In our genetic makeup is the need to love and the need to be loved. When we aren’t aware of those needs, we make a mess of our relationships by trying to fill those needs with the wrong people. This creates unhealthy attachments as we end up devaluing ourselves by settling for less than we deserve.
The need to love and the need to be loved becomes the driving force which dictates our emotions and the choices we make in relationships.
The word love and the statement I love you is tossed around way too casually. Shortly after meeting someone we’re ready to drop the ‘L’ word, move them into our home, and head to the altar. When emotions are running high, and hormones are out of control, everything is great! A few months later our mind starts to clear and reality sets in. He’s not the man you thought he was, or needed him to be. You assigned him a role in your life that he was not equipped to fill. Now you’re left hurt, confused, and broken-hearted, trying to figure out where it all went wrong.
If you recognize this pattern in your relationships, somewhere in your belief system is the thought that you are unworthy of love. This false belief most often takes root through the rejection experienced as a child. You learned at an early age that love came with pain, expectations and restrictions. You suppressed an integral part of yourself, by building an emotional wall of protection from those hurts. Fear replaced love, and your view of love became distorted, along with the ability to completely love yourself.
What you thought was love was actually an attempt to fill an unmet need. Fulfilling the need to love and the need to be loved cannot be done through someone else. You must first fill that need within yourself.
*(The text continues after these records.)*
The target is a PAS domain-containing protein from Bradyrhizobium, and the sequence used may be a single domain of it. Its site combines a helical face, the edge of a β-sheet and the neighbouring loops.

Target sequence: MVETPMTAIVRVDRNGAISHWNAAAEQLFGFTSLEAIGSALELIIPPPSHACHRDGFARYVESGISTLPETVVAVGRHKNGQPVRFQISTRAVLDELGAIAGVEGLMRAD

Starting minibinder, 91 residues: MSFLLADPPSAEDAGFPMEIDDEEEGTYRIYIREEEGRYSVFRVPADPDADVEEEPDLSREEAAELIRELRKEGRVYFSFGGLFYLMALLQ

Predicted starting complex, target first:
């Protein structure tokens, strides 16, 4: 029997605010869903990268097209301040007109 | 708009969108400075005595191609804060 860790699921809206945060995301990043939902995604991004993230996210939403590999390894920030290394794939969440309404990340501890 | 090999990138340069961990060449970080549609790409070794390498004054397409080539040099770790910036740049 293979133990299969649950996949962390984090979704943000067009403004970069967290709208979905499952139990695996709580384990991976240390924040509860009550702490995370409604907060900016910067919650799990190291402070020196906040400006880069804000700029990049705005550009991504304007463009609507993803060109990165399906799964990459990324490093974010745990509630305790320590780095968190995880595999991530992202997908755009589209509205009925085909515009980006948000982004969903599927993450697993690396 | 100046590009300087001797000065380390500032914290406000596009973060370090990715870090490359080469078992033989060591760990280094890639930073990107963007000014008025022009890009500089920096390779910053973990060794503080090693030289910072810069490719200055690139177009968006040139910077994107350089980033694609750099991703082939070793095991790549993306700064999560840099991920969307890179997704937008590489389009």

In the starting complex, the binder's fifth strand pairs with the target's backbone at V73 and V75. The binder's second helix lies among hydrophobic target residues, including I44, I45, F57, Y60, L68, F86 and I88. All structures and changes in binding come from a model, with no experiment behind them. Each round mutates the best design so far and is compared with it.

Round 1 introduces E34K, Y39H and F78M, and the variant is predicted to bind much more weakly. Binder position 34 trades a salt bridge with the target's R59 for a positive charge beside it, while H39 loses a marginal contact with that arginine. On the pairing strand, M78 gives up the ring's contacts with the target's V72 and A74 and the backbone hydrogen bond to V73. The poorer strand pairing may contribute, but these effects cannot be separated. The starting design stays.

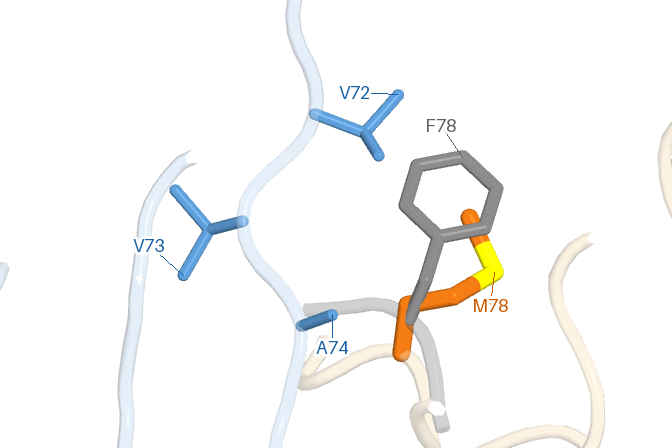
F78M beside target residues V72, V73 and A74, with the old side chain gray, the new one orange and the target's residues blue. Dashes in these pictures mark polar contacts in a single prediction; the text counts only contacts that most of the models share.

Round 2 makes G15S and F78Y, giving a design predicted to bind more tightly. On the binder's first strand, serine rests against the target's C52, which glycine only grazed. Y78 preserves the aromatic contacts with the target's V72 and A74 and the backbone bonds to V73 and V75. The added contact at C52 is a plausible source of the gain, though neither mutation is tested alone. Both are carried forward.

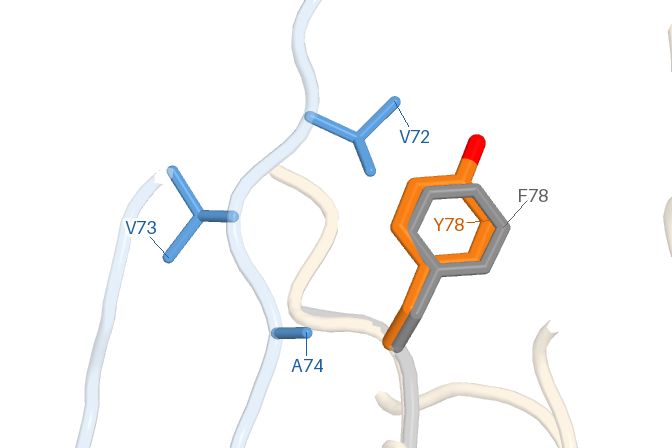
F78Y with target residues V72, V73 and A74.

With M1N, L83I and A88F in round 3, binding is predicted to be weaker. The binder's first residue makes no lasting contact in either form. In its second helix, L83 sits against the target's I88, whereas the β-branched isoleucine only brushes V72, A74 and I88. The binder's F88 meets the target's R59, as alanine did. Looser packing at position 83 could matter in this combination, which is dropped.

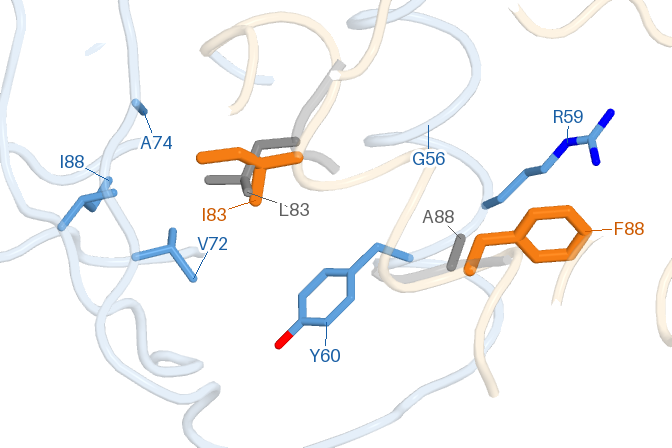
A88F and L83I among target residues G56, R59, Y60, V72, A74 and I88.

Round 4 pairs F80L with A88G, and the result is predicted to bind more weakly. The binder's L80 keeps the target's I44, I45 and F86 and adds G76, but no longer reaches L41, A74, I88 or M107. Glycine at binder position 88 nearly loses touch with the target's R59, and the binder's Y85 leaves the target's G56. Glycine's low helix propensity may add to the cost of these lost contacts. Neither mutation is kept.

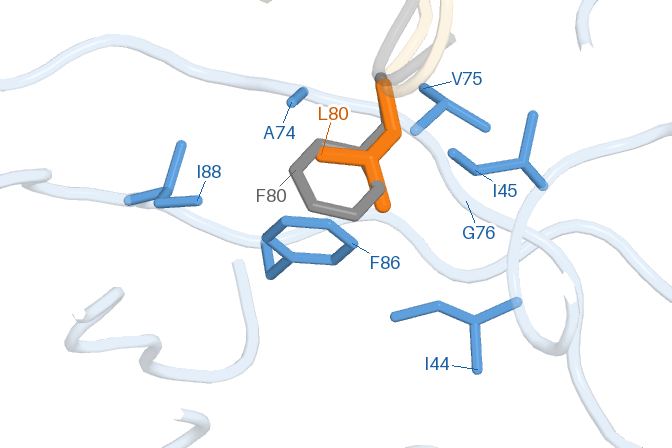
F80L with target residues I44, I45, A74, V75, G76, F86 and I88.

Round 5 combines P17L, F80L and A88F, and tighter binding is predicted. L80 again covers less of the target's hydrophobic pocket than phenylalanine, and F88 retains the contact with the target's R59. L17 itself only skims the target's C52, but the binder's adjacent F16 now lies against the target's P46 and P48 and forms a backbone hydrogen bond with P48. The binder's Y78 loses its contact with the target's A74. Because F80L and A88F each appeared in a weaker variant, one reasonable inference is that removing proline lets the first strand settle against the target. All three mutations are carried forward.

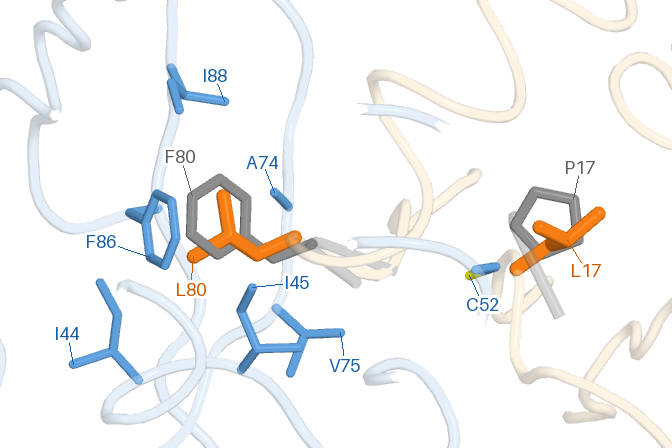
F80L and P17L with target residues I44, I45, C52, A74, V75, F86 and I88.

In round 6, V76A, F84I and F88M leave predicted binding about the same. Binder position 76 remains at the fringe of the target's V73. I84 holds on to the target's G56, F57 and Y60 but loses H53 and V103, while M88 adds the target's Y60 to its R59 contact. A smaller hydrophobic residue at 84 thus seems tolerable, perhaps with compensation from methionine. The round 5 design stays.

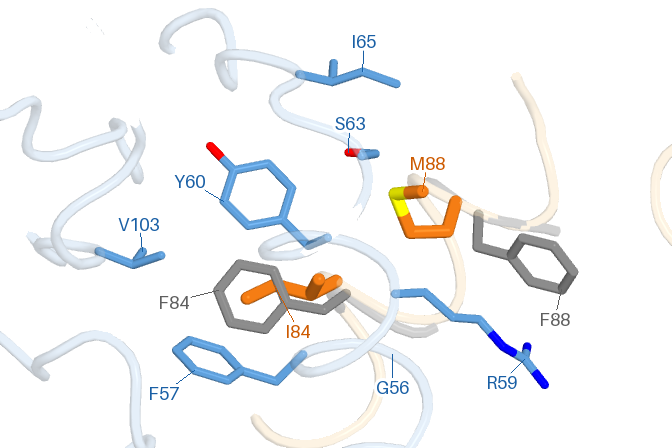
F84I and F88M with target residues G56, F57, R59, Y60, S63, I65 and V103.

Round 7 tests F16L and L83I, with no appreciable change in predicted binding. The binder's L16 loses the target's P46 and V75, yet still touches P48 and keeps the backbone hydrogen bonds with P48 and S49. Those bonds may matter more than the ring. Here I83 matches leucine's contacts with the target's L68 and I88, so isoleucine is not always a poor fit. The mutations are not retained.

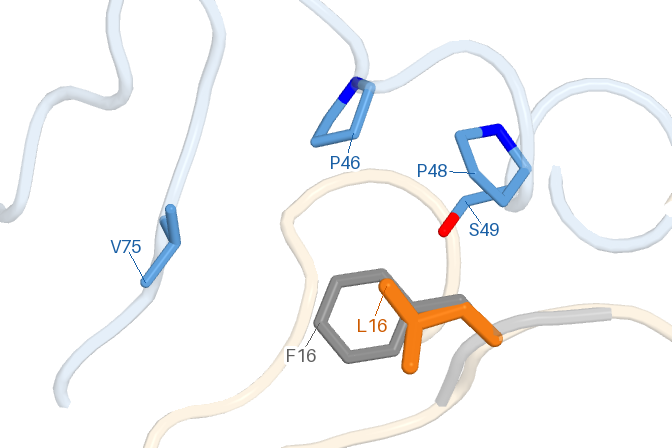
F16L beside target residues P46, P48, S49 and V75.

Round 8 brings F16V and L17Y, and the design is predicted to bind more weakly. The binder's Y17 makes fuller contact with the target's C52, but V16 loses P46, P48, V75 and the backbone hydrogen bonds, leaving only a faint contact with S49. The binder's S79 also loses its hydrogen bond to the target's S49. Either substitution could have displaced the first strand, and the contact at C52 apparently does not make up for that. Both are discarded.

Loving yourself is the key…
You must begin a healing process; clear away the portrait of fear, doubt, condemnation, self-hate, guilt, shame, and rejection that has previously been painted on the canvas of your soul. The wounds of the soul run deep; left unhealed they become infected and begin to contaminate your entire life. That infection shows up in your interaction and relationships with others. Whether it’s a potential mate, significant other, family or friends we are unable to have truly healthy relationships because of our inability to love.
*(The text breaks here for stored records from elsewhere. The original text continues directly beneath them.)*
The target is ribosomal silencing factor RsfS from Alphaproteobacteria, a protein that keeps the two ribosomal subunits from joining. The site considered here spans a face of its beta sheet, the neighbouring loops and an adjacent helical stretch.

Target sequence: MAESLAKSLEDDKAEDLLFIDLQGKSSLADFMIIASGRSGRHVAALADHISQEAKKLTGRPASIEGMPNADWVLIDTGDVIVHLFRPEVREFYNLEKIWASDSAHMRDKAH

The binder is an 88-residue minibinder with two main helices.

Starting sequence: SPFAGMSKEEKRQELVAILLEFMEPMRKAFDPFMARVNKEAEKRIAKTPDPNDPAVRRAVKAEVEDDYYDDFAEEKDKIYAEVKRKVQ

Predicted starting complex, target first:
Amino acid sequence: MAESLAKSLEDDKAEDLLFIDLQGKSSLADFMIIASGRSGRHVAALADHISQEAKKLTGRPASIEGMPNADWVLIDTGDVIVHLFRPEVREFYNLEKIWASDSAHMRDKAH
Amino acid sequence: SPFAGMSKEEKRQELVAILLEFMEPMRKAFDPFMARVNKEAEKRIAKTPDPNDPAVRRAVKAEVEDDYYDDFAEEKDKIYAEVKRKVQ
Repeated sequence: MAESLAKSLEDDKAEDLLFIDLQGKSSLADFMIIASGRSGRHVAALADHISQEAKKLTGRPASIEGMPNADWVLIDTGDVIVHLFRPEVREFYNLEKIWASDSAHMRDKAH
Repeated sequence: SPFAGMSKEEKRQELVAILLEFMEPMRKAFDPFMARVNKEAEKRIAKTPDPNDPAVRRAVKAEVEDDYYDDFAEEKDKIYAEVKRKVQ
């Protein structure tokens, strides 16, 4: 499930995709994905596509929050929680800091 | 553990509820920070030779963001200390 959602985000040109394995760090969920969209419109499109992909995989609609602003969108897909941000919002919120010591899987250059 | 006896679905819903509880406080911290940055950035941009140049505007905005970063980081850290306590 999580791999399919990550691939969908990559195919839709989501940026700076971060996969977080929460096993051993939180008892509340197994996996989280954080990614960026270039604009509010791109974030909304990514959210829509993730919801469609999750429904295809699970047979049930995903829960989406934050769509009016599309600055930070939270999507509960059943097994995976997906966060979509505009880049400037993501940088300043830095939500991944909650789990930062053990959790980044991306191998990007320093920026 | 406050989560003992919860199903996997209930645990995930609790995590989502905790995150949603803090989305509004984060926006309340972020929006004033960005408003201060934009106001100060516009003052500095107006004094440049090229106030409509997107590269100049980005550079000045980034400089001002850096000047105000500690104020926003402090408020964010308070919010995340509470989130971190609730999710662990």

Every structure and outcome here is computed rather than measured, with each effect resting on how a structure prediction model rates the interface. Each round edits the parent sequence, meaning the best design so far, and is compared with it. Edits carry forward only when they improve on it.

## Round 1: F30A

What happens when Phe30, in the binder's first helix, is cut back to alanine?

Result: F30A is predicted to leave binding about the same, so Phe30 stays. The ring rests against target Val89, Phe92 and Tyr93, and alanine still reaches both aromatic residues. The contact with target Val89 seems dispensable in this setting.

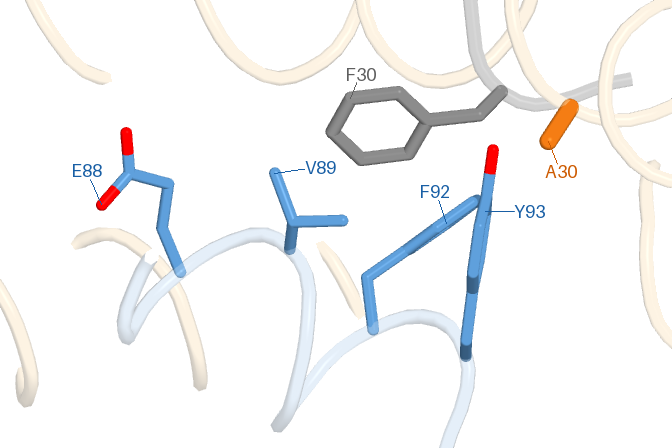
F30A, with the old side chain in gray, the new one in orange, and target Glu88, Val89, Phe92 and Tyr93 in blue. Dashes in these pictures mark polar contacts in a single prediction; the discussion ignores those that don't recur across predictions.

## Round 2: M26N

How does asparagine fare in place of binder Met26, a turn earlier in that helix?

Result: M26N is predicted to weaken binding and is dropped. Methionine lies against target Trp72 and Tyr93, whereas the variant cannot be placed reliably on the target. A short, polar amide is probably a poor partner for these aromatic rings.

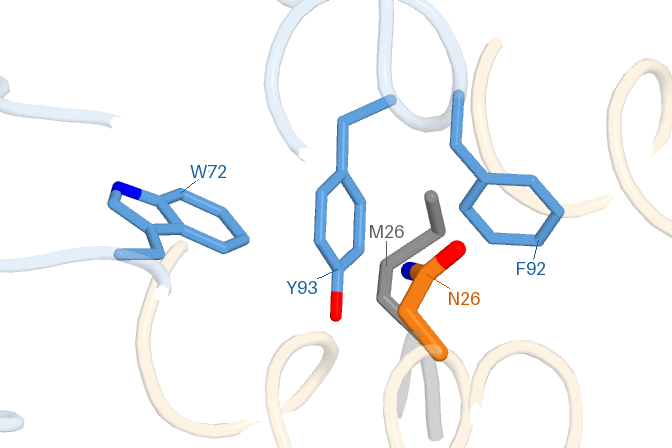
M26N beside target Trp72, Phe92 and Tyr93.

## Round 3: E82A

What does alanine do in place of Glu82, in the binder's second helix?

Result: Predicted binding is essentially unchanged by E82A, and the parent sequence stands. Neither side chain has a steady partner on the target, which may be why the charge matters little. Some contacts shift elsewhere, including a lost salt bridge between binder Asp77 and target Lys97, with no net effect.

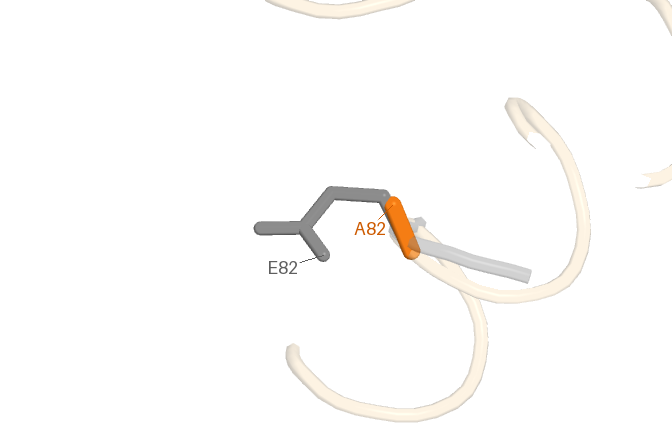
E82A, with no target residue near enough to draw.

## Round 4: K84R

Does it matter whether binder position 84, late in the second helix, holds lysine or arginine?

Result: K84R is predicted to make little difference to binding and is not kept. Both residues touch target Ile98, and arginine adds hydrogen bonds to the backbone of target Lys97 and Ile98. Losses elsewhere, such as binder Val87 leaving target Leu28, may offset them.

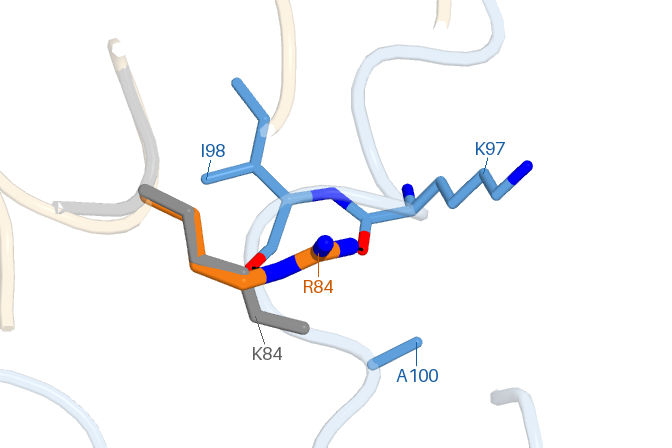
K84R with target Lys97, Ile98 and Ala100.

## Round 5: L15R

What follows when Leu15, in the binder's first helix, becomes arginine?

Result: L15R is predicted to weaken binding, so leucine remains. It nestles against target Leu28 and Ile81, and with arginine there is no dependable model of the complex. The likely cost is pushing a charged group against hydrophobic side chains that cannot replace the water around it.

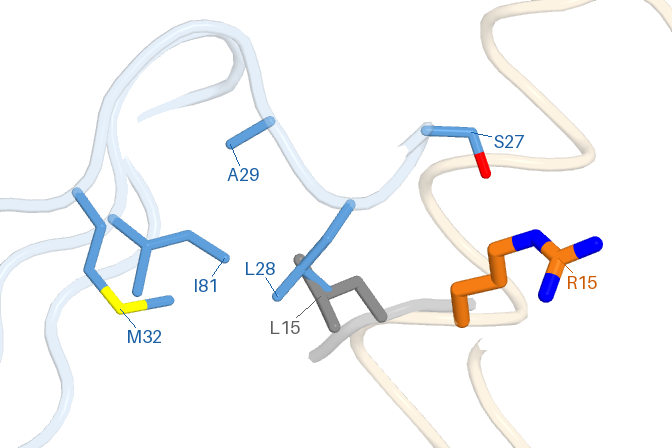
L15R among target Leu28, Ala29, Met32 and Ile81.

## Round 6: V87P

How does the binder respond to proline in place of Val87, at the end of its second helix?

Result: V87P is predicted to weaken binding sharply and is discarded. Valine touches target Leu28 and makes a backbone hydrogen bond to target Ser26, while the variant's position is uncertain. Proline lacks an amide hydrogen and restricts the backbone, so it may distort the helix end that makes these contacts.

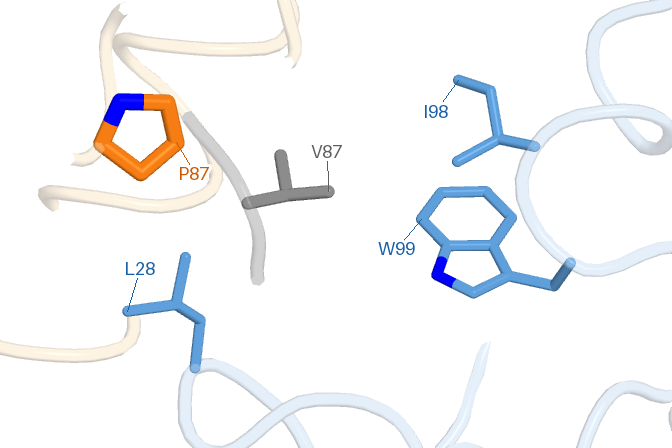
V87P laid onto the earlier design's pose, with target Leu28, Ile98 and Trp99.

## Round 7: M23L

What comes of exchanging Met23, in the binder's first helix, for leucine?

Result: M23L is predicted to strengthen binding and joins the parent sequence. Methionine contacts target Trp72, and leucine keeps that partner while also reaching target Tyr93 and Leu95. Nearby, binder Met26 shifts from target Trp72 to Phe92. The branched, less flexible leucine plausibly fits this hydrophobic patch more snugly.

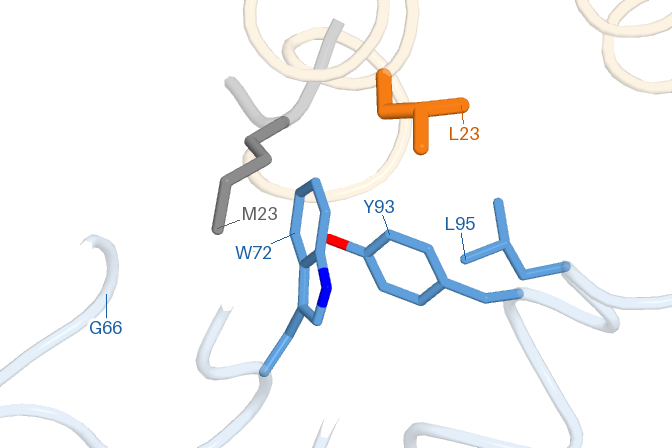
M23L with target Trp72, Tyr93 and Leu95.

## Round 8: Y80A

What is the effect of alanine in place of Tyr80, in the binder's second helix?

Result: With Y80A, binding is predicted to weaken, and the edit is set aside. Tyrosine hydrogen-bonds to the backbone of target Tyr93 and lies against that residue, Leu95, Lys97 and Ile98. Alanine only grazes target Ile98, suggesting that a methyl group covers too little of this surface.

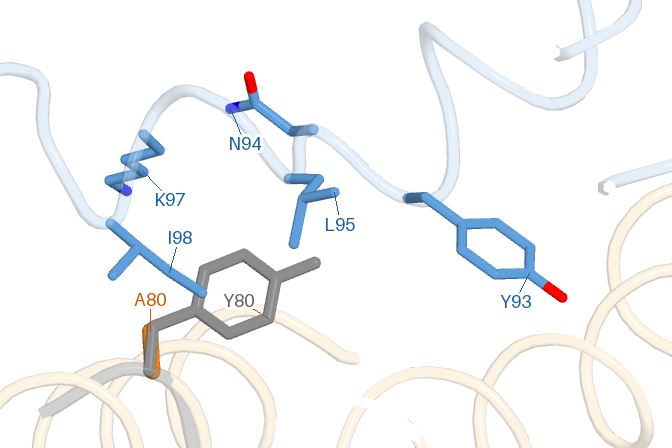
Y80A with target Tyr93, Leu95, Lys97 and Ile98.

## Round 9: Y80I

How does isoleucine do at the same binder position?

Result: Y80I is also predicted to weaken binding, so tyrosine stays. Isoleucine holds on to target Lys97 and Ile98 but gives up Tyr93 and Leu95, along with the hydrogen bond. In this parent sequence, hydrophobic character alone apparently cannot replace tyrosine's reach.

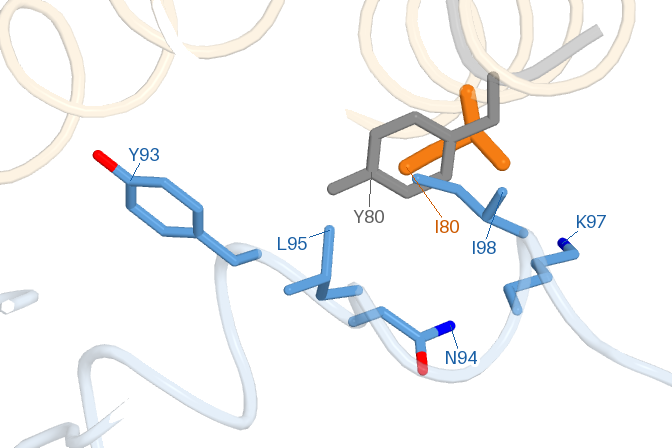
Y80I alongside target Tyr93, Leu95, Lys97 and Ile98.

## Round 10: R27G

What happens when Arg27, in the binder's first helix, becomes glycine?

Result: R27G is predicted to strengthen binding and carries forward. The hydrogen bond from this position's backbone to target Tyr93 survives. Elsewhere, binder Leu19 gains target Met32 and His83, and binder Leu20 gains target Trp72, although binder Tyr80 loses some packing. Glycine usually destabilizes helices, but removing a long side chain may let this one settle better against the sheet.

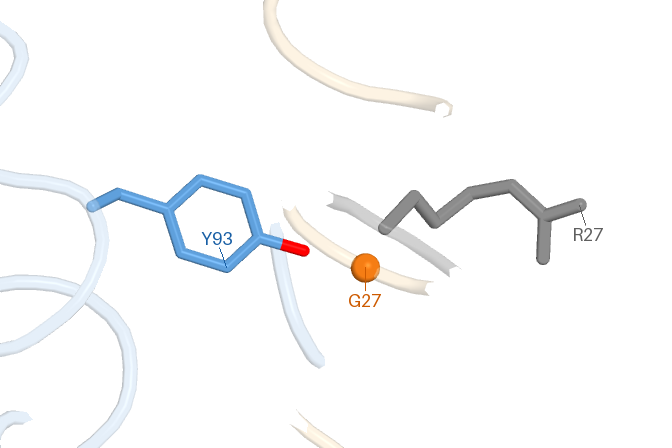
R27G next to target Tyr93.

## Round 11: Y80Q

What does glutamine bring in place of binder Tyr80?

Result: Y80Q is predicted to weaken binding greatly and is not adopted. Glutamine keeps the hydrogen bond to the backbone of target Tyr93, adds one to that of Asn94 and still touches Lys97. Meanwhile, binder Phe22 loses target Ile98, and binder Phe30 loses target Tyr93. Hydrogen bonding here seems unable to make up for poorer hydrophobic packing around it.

Become emotionally aware by recognizing the good and the perceived bad things that are a part of you. Your strengths and weaknesses. The mistakes and bad choices. Everything that makes you who you are, whether good or bad must be recognized. Only then can you embrace them and begin to fill the need to love and the need to be loved within you. As those needs are filled, your self-respect grows, and your self-worth increases. When you are able to do this, you can then accept, embrace, and respect someone else in the same way.